📷 The Times of Malta
Article originally published by the Times of Malta

Repubblika will publish Democratic Vision 2050 tomorrow

Tomorrow, Repubblika will publish a document that we have been working on for the last several months. We call it Democratic Vision 2050.

It is not simply a reaction to the government’s document, Malta Vision 2050 but goes well beyond that. We are firmly convinced that democracy is too valuable to be entrusted only to politicians but requires the active participation of every citizen. Consequently, our aim is to start a conversation about what you, I and every citizen of Malta would like our children’s future to be.

We are unveiling this vision on July 17. The date has not been chosen haphazardly. It comes one day after our monthly vigil every 16th of the month, marking Daphne Caruana Galizia’s cruel death.

Repubblika has commemorated this day for nearly eight years, with a gathering in Valletta in front of the law courts, the seat of truth and justice. We do so to honour the memory of Caruana Galizia and to renew our call for truth and justice in her case and in that of other victims.

As the years go by, it has become more and more apparent that our duty as citizens cannot stop there.

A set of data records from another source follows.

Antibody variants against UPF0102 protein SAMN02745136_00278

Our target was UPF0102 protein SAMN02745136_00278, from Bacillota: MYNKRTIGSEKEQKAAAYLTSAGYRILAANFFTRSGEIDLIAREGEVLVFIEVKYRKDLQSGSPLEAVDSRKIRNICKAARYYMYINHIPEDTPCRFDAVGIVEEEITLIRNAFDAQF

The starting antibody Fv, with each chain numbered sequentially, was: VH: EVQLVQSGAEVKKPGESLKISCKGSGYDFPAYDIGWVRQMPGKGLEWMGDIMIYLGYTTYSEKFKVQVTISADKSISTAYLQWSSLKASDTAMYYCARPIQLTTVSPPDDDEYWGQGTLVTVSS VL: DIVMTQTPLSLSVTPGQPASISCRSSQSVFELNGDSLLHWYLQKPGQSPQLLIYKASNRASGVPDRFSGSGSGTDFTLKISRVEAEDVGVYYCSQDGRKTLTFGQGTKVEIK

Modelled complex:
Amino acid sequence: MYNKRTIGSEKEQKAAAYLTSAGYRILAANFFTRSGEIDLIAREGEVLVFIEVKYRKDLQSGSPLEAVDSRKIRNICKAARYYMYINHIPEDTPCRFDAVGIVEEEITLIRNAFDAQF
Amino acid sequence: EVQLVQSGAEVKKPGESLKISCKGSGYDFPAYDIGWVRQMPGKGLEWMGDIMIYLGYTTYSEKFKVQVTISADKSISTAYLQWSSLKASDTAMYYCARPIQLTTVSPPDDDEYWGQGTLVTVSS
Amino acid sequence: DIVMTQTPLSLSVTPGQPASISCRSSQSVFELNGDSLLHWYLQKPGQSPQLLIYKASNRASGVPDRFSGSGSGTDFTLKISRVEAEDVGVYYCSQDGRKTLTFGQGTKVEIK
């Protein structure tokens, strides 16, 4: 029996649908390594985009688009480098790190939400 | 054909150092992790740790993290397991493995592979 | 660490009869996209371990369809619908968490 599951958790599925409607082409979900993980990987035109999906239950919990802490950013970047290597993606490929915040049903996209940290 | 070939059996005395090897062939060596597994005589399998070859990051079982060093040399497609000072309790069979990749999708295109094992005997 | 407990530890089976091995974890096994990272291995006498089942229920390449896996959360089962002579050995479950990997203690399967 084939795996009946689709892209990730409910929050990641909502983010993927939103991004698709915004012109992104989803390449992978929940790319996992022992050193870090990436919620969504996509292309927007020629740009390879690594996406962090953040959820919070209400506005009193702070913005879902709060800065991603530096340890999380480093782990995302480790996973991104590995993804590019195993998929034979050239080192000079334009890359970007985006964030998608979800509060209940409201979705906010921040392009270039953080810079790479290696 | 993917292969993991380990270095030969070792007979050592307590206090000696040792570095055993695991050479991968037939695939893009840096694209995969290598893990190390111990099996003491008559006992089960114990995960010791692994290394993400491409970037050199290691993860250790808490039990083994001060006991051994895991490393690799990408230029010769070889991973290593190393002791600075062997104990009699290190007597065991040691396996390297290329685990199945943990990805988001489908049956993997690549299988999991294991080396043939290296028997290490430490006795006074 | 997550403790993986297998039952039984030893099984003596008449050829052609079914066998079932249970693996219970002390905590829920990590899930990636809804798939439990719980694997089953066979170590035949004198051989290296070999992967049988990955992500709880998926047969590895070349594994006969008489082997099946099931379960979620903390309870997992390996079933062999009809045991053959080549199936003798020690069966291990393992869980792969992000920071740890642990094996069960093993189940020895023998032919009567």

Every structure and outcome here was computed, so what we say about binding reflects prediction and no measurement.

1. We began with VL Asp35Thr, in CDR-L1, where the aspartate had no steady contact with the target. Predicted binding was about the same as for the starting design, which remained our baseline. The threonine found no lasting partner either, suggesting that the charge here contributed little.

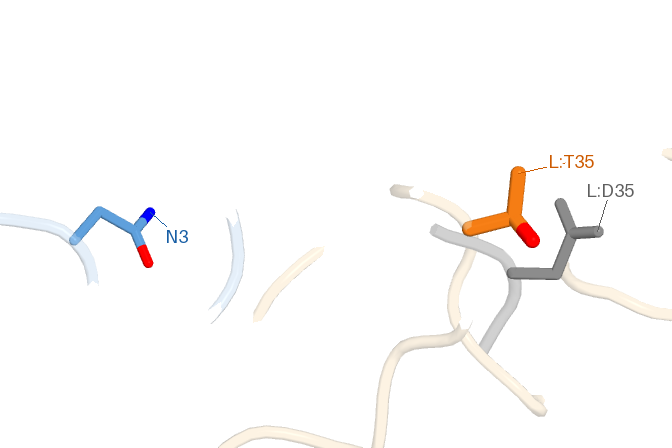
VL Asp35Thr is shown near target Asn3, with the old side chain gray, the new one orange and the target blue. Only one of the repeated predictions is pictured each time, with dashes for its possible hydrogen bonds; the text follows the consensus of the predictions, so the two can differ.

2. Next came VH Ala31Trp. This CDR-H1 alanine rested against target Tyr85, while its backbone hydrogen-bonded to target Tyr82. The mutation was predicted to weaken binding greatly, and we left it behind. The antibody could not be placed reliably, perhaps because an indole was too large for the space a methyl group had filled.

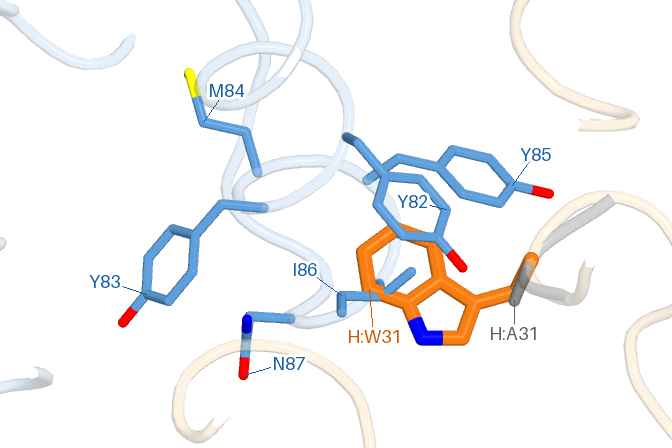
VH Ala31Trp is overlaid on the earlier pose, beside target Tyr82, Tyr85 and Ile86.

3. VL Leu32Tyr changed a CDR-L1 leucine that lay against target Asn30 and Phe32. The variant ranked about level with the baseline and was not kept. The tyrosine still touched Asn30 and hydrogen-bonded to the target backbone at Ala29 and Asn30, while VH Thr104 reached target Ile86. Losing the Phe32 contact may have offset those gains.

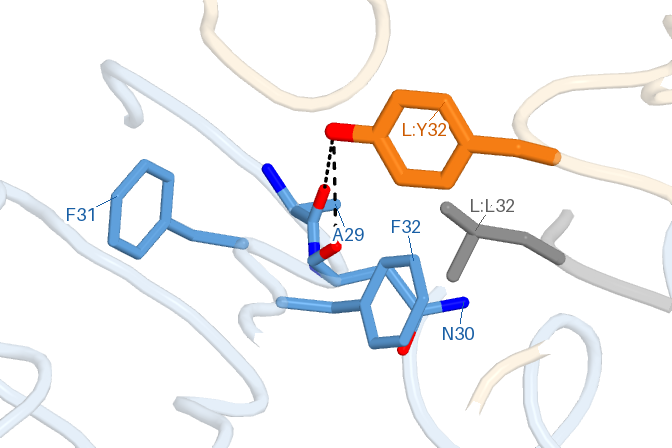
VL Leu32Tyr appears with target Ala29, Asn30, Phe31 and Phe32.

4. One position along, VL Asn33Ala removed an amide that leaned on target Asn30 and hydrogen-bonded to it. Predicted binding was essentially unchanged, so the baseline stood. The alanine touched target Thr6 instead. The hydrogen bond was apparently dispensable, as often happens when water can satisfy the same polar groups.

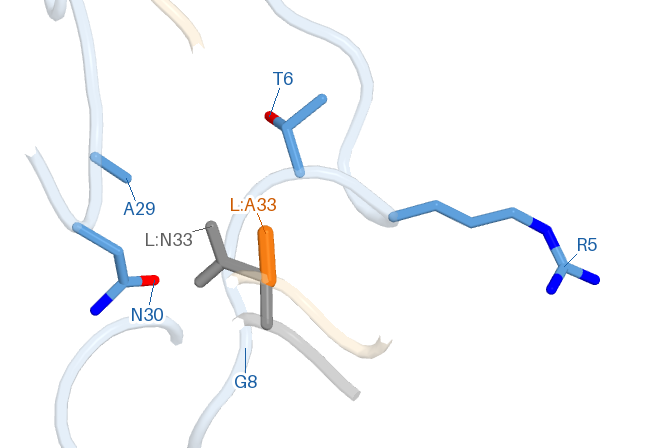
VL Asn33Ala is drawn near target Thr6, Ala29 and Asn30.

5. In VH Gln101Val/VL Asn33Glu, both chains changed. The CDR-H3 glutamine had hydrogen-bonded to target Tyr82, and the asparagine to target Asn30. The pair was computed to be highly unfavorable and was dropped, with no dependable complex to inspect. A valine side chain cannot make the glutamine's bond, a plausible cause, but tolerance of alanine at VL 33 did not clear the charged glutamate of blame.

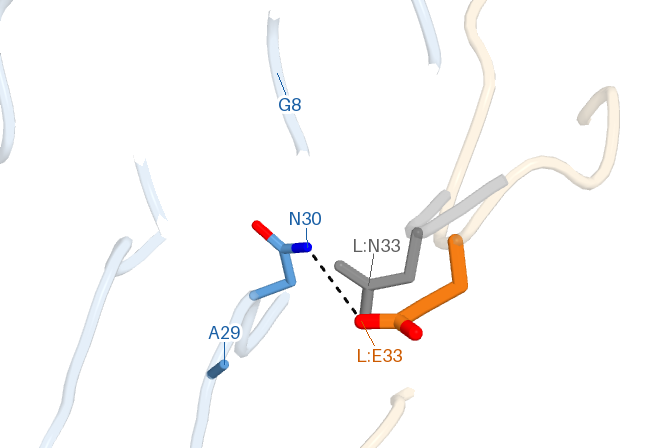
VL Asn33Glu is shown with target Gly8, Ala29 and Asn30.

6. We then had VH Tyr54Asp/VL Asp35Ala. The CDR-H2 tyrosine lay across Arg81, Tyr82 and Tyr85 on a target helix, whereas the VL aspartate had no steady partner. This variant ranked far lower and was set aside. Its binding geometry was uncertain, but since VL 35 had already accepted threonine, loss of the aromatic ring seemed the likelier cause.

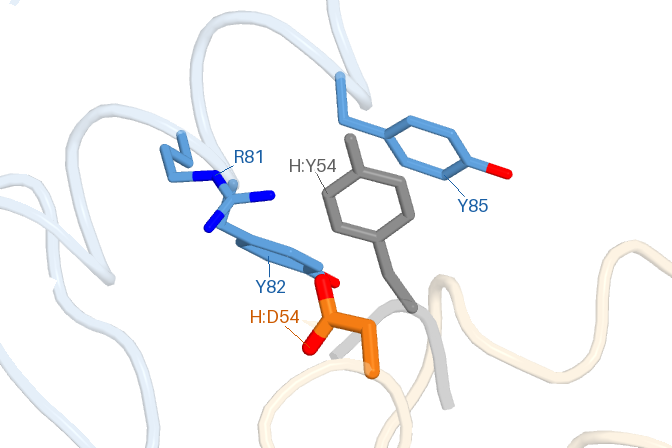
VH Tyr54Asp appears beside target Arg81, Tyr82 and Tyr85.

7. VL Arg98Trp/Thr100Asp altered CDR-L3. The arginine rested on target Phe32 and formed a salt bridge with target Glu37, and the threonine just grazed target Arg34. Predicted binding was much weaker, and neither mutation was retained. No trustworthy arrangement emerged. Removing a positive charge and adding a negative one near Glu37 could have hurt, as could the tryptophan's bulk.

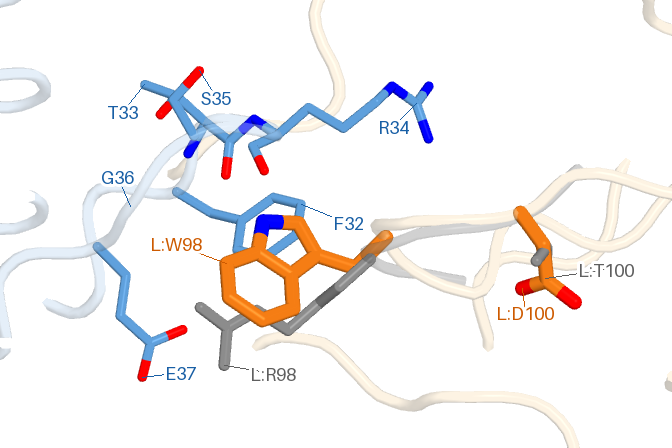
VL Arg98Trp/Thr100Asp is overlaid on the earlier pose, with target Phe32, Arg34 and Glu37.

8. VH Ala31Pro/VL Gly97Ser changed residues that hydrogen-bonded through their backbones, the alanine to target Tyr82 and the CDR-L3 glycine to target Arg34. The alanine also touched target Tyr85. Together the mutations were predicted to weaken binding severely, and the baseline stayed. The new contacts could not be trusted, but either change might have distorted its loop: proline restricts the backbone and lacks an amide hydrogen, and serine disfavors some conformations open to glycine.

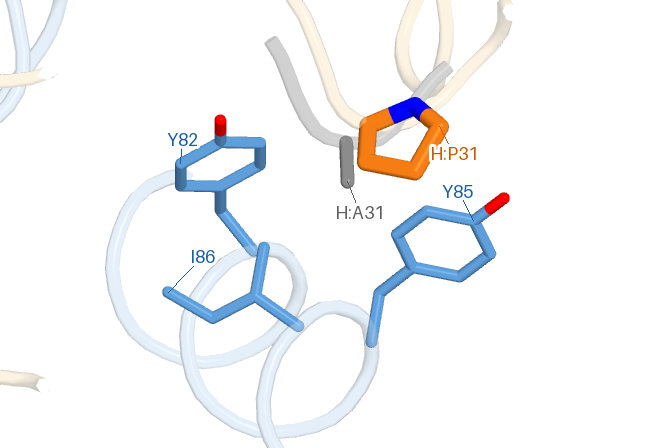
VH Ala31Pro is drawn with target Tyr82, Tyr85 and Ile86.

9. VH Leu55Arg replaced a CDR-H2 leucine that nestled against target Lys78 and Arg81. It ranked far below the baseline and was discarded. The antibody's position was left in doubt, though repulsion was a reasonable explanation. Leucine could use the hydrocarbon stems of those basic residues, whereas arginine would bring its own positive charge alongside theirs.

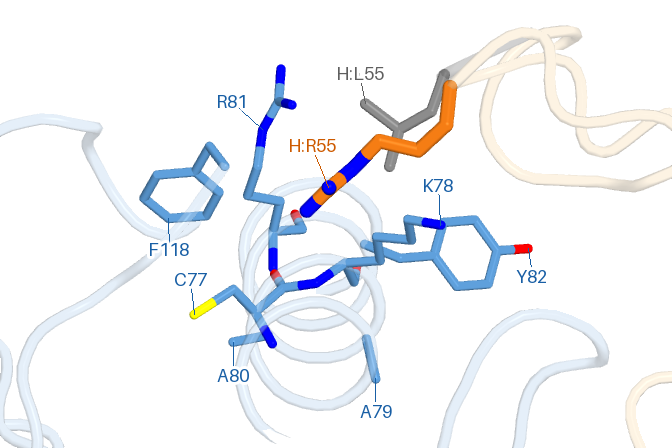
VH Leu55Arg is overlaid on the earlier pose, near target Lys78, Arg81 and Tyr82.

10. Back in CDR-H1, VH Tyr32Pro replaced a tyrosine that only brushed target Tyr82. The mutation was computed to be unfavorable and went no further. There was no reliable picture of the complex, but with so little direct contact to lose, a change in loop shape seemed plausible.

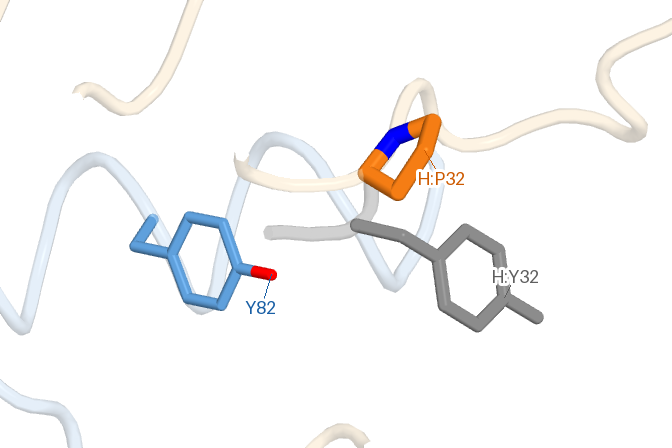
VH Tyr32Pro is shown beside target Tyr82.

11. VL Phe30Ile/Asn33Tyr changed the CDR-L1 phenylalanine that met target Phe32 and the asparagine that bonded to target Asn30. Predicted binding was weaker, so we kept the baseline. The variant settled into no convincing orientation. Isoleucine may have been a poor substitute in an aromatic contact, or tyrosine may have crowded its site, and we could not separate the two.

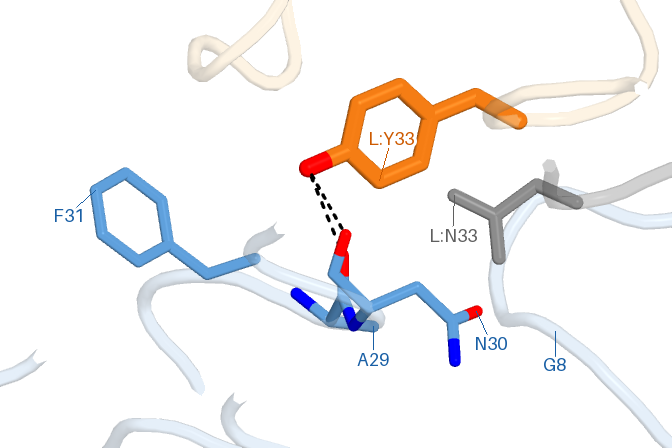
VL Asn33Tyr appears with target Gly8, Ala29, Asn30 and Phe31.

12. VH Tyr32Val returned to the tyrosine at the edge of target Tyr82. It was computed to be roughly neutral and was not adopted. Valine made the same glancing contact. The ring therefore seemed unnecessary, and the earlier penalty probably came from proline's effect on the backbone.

What began as a cry for accountability has developed into a monthly act of citizenship: a reminder that Malta belongs to its people, not just to those who hold power, and that the people have the right to claim their participation in the rule of law.

Democracy, in its most profound sense, is the right and duty of every citizen to participate in shaping the way our country is governed. Not just once every five years but every day, through our speech, actions and refusal to be silenced.

A republic is not a machine that operates automatically. However, we are often made to feel that the future is something that happens without any intervention from our part. Plans are drawn behind closed doors. Announcements are made, promises recycled and slogans repeated.

Words like “vision” are used to describe roadmaps for infrastructure and investment but not for the kind of society we want to live in.

The official Malta Vision 2050 emphasises economic growth, technological advancement and environmental sustainability. These are commendable goals. However, they are not sufficient.

A genuinely national vision must also address justice, integrity and how we regard one another, as well as how we hold those in authority accountable. It must focus not only on what we build but also on who we are becoming and what we want to achieve as a people.

That is why Democratic Vision 2050 is important. Because our future will not be judged only by GDP but by whether people believe the law applies equally to everyone.

A genuinely national vision must also address justice, integrity and how we regard one another
Vicki Ann Cremona

Whether journalists are free to investigate. Whether your voice matters if you are not wealthy, powerful or connected. Whether our constitution still holds: that sovereignty belongs to the people.

Democratic Vision 2050 is not a partisan manifesto. It is a call to action. It is Repubblika’s proposal for democratic renewal – built on the principles that define us as a republic: truth, memory and freedom. And it begins with a straightforward act: telling the truth about our current state.

We do not need to invent problems. We live them. Corruption is not a rumour – it is a system. Institutions that are supposed to protect the public interest are often controlled by private or partisan interests.

The rule of law remains uneven. Power is concentrated, dissent discouraged and civic space narrowed.

But we do not accept this as our fate. Malta can be better. We think it must be better.

In the coming weeks, Repubblika will expand on the ideas and principles outlined in this document.

We will speak of justice, of the rule of law, of inclusion and the constitution as a living covenant between people and power. We hope you will read them not as lectures but as invitations.

Tomorrow, we publish. But the vision only matters if you read it, talk about it, criticise it, challenge it and, most of all, make it your own.

Democracy is not a performance. It is not a spectacle. It is a shared responsibility. It is ours to claim. Ours to protect. Ours to build.

The document will be available at www.repubblika. org/democracy2050 starting July 17. We ask you to read it and, then, speak out. Because Malta’s future is not for others to decide, it belongs to each and every one of us and we are the ones to shape it.